Alors, il s’invectivait, il se jurait d’arracher cet impossible amour de son cœur, de ne plus penser à elle, et, quand il s’était fait ce serment, il sautait sur Fend-l’Air et d’un temps de galop courait à Meudon, dans l’espoir de la revoir, ou bien rue Dauphine, ou bien rue des Barrés, où Cogolin lui avait montré la maison devant laquelle s’était arrêté le carrosse. À Meudon, un matin, il s’enhardit à pénétrer dans le mystérieux château enchanté : il était désert. La jolie fée elle-même avait disparu. Une nuit, il pénétra dans l’hôtel d’Angoulême, mais là aussi, c’était la solitude. Quant à la maison de la rue des Barrés, jamais il n’en vit s’entrouvrir la porte ou les fenêtres.
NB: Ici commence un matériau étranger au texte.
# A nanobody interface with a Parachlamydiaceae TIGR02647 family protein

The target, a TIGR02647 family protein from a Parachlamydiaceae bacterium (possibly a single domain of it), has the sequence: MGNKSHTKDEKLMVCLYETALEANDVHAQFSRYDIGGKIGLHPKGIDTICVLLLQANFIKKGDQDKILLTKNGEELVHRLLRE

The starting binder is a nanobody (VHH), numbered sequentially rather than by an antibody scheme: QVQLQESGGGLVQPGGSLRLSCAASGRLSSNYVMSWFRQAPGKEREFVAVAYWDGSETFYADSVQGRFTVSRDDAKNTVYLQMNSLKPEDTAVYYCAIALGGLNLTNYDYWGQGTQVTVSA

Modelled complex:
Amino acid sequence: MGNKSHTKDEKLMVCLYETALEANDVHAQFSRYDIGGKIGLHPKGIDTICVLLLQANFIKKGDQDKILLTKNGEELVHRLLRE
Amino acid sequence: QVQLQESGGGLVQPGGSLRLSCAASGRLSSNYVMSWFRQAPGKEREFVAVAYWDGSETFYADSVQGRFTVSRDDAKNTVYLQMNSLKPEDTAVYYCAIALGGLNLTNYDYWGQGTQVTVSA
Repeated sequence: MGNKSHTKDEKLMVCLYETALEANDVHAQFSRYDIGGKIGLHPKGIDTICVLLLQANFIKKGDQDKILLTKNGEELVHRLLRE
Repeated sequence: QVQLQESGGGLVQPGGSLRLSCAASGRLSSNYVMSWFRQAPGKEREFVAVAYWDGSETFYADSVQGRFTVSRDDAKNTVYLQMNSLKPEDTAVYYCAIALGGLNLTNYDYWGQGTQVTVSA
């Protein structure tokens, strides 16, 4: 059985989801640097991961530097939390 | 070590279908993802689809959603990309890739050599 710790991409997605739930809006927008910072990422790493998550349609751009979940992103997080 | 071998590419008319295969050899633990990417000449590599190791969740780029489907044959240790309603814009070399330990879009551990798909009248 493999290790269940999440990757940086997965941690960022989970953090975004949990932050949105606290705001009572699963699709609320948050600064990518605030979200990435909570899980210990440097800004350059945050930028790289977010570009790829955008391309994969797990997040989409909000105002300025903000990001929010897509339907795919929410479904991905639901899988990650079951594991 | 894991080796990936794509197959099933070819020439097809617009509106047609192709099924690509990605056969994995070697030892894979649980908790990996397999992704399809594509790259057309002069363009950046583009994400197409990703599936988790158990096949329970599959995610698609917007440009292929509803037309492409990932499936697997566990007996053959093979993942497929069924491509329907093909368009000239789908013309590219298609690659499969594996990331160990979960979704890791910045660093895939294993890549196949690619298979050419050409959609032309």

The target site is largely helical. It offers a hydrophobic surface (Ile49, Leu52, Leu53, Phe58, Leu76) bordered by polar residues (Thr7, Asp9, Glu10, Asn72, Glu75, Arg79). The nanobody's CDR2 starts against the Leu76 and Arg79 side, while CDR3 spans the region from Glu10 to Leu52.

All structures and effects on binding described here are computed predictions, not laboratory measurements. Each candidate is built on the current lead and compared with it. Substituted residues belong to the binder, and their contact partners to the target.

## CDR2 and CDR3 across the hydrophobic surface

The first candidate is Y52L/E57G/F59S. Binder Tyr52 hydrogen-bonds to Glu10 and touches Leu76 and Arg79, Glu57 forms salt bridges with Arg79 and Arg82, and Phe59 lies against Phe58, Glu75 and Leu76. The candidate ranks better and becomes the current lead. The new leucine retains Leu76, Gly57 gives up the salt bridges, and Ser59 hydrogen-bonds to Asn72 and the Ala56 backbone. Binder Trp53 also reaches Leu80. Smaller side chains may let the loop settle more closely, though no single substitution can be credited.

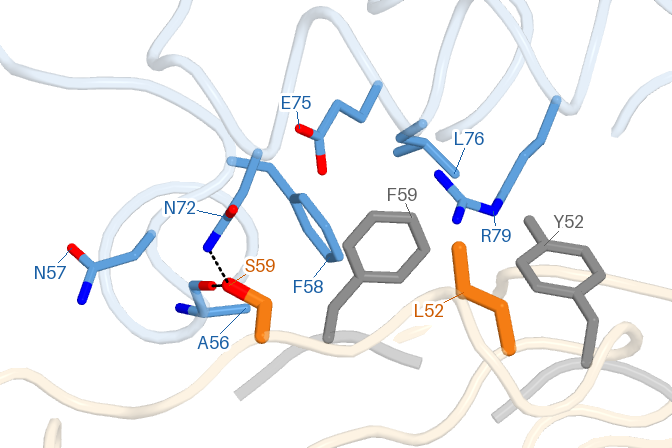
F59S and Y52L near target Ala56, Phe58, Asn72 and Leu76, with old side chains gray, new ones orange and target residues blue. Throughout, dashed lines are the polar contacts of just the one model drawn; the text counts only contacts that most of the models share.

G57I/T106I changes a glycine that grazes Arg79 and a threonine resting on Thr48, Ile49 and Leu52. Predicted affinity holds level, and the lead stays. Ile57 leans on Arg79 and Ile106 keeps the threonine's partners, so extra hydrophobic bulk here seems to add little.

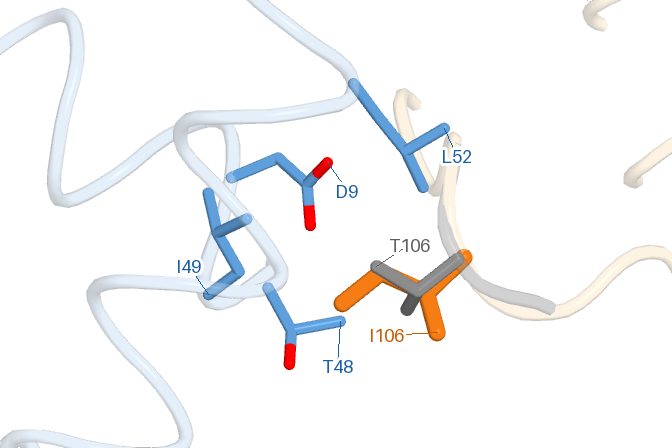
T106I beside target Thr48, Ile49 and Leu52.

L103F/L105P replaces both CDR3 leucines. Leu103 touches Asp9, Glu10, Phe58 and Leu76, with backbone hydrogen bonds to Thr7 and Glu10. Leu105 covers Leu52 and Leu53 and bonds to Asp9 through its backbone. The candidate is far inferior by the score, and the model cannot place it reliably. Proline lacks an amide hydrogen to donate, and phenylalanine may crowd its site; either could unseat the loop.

Le chevalier sentait une sorte de folie l’envahir. Il traversait Paris en plein jour, sans prendre la moindre précaution ; il rêvait de se laisser arrêter ou tuer ; mais il paraît que son heure n’était pas venue ! Cette existence dura une douzaine de jours. Un soir, désespéré, abattu, il était assis sur le bord de son lit, un sourire d’amertume crispait ses lèvres qui semblaient faites seulement pour les cris héroïques, de grosses larmes gonflaient ses yeux qui étaient fait pour étinceler dans la bataille, et ses bras retombaient, désespérés, oublieux des grands gestes épiques. Il murmura :

"Autant mourir. Je ne la verrai plus. Et quand même je la reverrais ! Ce serait pour assister au triomphe de Cinq-Mars, son fiancé ? Non, autant mourir. C’est fini !"

A ce moment, une voix caverneuse et lugubre, près de lui, reprit en écho :

"C’est fini ! oui, monsieur. Nous avons vidé hier notre dernier flacon. Vous dévorâtes il y a trois jours le dernier restant de la cuisse de cochon – du dernier jambon, comme s’exprime maître Lureau. Et en ce moment, monsieur, voici notre dernière muse. Mourir ! vous l’avez dit. Nous allons mourir de faim et de soif."